SCI – Peut-on prouver une cession de parts sociales lorsque le cédant n’a pas signé l’acte de cession ?
SCI – Peut-on prouver une cession de parts sociales … lorsque le cédant n’a pas signé l’acte de cession ?
Le cadre juridique des gérants de société civile est posé aux articles 1846 et suivants du code civil.
Ils peuvent être associés ou non, désignés dans les statuts constitutifs ou par un acte séparé, pour un temps limité ou pour la durée de la vie de la société. Leur nomination et cessation de fonction doivent être publiées dans un journal d’annonces légales, et faire l’objet d’un dépôt de dossier auprès du greffe du tribunal de commerce aux fins de rectification du Kbis dans un délai d’un mois.
« Dans les rapports entre associés, le gérant peut accomplir tous les actes de gestion que demande l’intérêt de la société »

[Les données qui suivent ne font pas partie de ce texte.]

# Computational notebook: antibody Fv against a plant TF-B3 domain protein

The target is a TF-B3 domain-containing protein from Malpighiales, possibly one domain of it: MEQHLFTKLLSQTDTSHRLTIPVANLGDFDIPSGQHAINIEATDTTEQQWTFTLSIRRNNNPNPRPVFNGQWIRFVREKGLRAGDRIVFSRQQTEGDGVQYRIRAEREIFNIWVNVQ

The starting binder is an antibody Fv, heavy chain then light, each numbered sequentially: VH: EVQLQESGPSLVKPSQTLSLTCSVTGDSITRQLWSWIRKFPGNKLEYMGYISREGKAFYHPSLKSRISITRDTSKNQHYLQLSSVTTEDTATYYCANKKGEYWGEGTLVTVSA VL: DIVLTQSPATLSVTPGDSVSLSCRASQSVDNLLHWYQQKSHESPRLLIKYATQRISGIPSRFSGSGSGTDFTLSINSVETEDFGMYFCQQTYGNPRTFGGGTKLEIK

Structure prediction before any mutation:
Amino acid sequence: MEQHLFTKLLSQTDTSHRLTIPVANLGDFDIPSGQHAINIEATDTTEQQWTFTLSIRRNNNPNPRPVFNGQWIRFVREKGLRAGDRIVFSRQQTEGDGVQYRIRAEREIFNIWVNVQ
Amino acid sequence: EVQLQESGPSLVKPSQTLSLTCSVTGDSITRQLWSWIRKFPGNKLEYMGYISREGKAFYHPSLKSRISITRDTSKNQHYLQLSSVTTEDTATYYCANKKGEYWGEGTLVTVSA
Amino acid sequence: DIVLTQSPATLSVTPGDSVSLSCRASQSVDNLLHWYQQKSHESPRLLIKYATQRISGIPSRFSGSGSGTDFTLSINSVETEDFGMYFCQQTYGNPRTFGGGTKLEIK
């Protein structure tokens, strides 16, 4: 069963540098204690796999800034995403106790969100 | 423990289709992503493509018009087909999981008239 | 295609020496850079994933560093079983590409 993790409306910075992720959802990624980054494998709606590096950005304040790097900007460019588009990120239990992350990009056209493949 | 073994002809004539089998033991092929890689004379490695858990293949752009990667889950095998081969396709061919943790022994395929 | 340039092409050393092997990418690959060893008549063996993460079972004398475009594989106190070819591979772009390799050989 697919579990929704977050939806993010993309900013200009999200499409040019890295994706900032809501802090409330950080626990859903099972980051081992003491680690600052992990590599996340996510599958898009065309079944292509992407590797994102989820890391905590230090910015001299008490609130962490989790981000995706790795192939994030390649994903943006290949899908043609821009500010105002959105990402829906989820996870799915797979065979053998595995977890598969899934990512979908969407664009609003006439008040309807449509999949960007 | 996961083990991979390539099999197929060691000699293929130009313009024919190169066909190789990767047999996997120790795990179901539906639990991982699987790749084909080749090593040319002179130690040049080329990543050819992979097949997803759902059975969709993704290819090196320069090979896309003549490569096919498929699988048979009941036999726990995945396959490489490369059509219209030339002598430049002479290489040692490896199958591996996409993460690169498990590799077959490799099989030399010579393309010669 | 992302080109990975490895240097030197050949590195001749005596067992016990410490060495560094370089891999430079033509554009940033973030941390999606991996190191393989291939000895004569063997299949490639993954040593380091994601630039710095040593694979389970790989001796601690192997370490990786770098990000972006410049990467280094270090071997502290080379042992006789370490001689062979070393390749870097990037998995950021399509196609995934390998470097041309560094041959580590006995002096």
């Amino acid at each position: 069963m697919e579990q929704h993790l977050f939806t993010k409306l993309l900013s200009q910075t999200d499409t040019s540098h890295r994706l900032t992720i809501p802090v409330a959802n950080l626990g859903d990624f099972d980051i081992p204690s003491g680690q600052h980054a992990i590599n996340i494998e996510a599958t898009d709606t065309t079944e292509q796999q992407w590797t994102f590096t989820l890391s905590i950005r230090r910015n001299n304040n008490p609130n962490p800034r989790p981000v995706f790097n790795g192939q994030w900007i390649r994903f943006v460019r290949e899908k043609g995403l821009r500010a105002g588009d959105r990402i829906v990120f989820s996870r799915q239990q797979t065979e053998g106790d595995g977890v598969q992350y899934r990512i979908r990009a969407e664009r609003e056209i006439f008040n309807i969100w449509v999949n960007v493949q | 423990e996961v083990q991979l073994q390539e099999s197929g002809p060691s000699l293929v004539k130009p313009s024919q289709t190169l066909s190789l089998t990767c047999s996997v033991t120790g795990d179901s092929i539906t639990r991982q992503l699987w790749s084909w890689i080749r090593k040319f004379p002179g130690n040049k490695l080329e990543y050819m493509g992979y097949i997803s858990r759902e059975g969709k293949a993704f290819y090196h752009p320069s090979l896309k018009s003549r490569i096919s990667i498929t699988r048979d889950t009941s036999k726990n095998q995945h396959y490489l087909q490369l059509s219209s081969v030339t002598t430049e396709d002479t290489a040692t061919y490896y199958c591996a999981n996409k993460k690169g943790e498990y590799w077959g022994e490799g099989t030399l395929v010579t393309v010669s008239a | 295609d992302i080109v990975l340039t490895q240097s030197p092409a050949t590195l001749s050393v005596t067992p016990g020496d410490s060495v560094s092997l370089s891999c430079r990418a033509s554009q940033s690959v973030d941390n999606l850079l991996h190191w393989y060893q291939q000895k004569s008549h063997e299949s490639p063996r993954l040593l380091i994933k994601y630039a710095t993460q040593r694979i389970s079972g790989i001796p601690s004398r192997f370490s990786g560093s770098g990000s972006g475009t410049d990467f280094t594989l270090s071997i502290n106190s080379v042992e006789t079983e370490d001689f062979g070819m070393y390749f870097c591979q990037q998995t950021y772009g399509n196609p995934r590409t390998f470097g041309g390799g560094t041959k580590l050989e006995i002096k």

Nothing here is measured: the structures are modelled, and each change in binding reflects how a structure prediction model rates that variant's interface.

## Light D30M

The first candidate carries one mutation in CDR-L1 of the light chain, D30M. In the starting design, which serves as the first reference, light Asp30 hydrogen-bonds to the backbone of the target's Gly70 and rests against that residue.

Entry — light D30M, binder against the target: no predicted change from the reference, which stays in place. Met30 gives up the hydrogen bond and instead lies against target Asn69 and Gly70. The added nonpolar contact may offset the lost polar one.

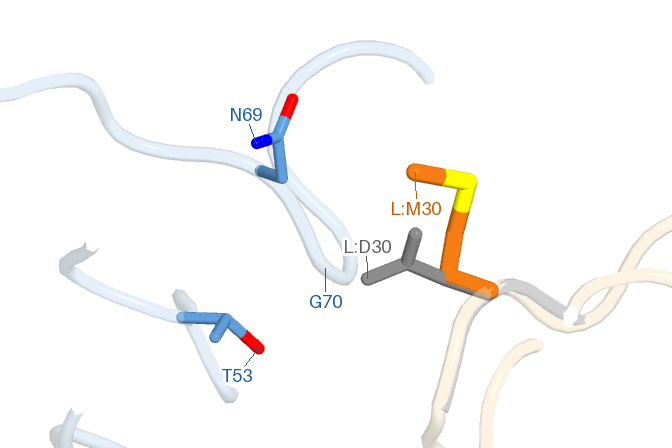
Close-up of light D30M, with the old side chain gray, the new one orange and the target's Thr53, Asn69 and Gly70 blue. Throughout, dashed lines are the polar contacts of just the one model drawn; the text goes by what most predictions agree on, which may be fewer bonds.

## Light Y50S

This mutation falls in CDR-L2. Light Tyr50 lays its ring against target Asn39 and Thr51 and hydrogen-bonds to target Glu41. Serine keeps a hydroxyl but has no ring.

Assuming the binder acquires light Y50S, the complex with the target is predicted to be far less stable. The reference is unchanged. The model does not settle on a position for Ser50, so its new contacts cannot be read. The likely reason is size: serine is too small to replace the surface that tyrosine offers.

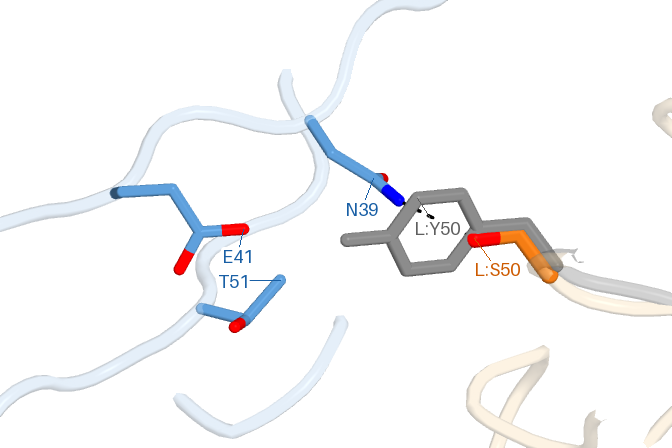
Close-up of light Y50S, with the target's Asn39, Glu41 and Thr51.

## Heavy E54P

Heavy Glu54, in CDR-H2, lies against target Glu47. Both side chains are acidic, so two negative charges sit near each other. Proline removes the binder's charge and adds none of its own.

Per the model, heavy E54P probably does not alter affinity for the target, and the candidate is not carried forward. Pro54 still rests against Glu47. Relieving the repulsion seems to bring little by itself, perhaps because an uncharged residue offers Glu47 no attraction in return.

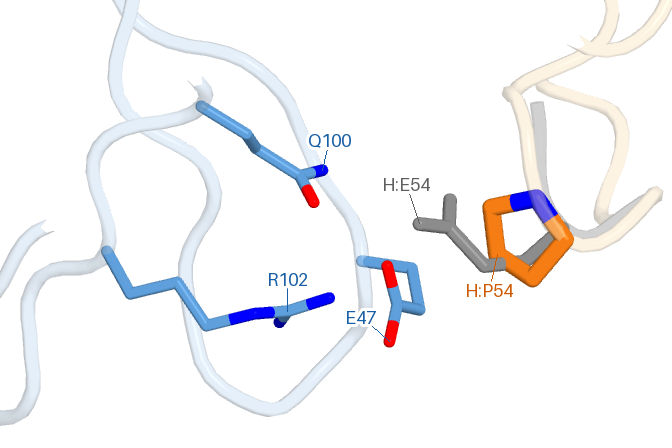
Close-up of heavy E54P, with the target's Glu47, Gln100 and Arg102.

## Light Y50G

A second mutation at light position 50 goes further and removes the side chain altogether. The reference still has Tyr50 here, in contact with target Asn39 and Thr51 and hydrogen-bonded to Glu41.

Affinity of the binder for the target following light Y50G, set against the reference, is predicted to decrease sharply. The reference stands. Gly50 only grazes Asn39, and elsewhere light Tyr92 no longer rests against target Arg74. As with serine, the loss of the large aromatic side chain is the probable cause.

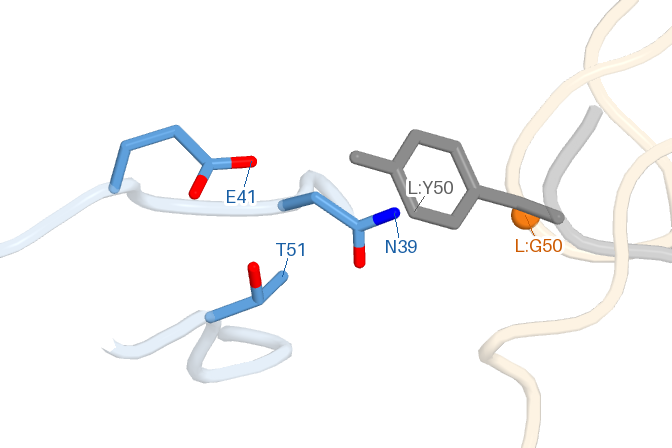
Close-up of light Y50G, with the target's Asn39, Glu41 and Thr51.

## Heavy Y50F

« Dans les rapports avec les tiers, le gérant engage la société par les actes entrant dans l’objet social »
Ainsi, vis-à-vis des tiers, c’est-à-dire des personnes non associées au capital, le gérant peut accomplir les actes dans le strict respect de la délimitation de l’objet social.
L’objet social, souvent rappelé dans les premiers articles des statuts de la SCI, définit les activités que la société est en droit d’exercer. Il engendre l’attribution d’un code APE, engendre l’application d’une convention collective ainsi que moult divers impacts légaux, et fiscaux.
En pratique donc, le gérant peut faire seul tout ce qui entre dans cette liste d’activité, à condition que l’opération soit réalisée dans l’intérêt social.
La jurisprudence a d’ores et déjà considéré par exemple que la sureté accordée par une société civile au profit d’une autre société, en garantie de la dette d’un associé, serait nulle puisque contraire à l’intérêt social, dans la mesure où cette opération pourrait compromettre son existence même (C.Cass, Com, 23 septembre 2014, N°13.17.347)
Dans un nouvel arrêt de la 3ème Chambre civile de la Cour de cassation (2 MAI 2024 – N°22.24.503), la question a été posée aux juges de l’éventuelle délimitation des pouvoirs du gérant.
Une SCI a été constituée entre deux associés en couple, l’une, largement majoritaire, détenant 99% du capital, et l’autre 1%, mais avec la caquette de gérant.
La société était propriétaire d’un immeuble de deux étages, dont le rez-de-chaussée était loué à une société depuis la signature du bail commercial.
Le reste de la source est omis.